Когда забвенья жаждал я,

Когда манила смерть меня, —

Тот несчастливец в чёрном платье

Со мною шёл путём одним,

И мне казалось, что мы с ним

Похожи, как родные братья[632].

Яворов вспоминает, как он часто становился жертвой призраков, являвшихся ему постоянно, ежегодно между 20 апреля и 5 мая: он поддавался оптическим или обонятельным иллюзиям, которые внушали ему ужас и заставляли его переживать настоящую тревогу[633]. Но все эти офицеры, турки, дамы, которые преследуют его в полудремоте или в бодрствующем состоянии, не имеют ничего общего с его поэтическими видениями, и он считает свои галлюцинации чем-то болезненным, нисколько не влияющим на его литературные замыслы. В последнем случае это другого рода иллюзии: он видит и слышит свои образы, ставит себя на их место, внутренне понимает их, не впадая в самозабвение и не воображая, что видит что-то вне себя[634]. Так и Пенчо Славейков говорит: «Мне неизвестны галлюцинации во время творчества, а в другое время они весьма обыкновенны»[635]. При обострённом внимании и если это продолжается достаточно долгое время, говорит он, поэт может видеть зафиксированный предмет в мельчайших подробностях, но между этим внутренним зрением и болезненными видениями есть разница, которой нельзя пренебрегать.

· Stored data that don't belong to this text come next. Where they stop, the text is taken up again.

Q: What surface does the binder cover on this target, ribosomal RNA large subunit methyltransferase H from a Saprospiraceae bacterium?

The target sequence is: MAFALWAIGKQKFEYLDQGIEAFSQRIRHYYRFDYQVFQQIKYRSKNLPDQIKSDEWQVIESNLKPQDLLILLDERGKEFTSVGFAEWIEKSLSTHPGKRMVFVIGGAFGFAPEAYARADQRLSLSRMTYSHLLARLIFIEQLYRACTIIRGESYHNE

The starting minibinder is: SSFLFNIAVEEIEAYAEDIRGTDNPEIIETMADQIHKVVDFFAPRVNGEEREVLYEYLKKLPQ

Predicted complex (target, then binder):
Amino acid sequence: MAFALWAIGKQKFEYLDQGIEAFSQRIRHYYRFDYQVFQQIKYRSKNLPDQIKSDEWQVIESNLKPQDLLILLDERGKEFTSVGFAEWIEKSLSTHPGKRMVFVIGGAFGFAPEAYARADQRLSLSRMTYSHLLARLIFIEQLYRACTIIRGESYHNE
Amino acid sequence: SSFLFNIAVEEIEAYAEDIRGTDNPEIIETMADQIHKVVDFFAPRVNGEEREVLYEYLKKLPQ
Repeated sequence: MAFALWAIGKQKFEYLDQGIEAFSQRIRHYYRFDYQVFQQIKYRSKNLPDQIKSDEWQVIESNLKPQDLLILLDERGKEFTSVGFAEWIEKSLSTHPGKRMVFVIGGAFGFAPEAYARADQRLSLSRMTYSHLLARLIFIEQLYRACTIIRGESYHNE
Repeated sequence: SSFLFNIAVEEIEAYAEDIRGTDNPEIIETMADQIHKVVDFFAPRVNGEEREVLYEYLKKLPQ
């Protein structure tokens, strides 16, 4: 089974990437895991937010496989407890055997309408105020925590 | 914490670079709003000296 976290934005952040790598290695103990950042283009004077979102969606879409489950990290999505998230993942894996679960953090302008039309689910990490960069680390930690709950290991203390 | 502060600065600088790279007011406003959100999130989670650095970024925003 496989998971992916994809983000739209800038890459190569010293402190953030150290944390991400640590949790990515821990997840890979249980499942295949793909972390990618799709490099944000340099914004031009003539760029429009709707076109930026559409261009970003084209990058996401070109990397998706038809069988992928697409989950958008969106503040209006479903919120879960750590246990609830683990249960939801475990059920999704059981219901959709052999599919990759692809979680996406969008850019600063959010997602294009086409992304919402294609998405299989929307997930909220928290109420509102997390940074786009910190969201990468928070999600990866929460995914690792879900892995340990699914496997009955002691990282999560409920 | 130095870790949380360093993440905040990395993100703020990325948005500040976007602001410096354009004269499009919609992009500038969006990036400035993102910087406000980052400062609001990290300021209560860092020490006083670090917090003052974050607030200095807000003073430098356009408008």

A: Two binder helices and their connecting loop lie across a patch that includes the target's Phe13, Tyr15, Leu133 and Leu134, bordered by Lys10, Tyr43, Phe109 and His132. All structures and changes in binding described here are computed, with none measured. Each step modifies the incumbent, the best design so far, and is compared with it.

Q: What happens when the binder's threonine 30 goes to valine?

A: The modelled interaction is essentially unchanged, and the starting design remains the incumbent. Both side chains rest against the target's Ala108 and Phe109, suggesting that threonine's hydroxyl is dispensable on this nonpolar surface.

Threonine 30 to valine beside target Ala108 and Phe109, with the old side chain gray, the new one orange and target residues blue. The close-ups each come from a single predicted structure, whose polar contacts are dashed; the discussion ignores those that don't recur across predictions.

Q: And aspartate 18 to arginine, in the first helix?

В заключение мы должны объявить себя сторонниками такой психологической теории, которая видит в деятельности воображения проявление здорового духа и не желает связывать возникновение поэтических концепций с болезненными формами чувствительности и представлений. Где творческое состояние выходит за границы нормальных внутренних переживаний, там надо говорить об исключительных случаях, которые не имеют большого значения для характеристики закономерного, типичного. Это индивидуальные отклонения, интересные только для биографа или психиатра. Вообще воображение у литератора предполагает развитую самокритику и ясное сознание; оно никогда не ведёт к бреду, который бы нанёс урон целостности замысла и точности художественных образов.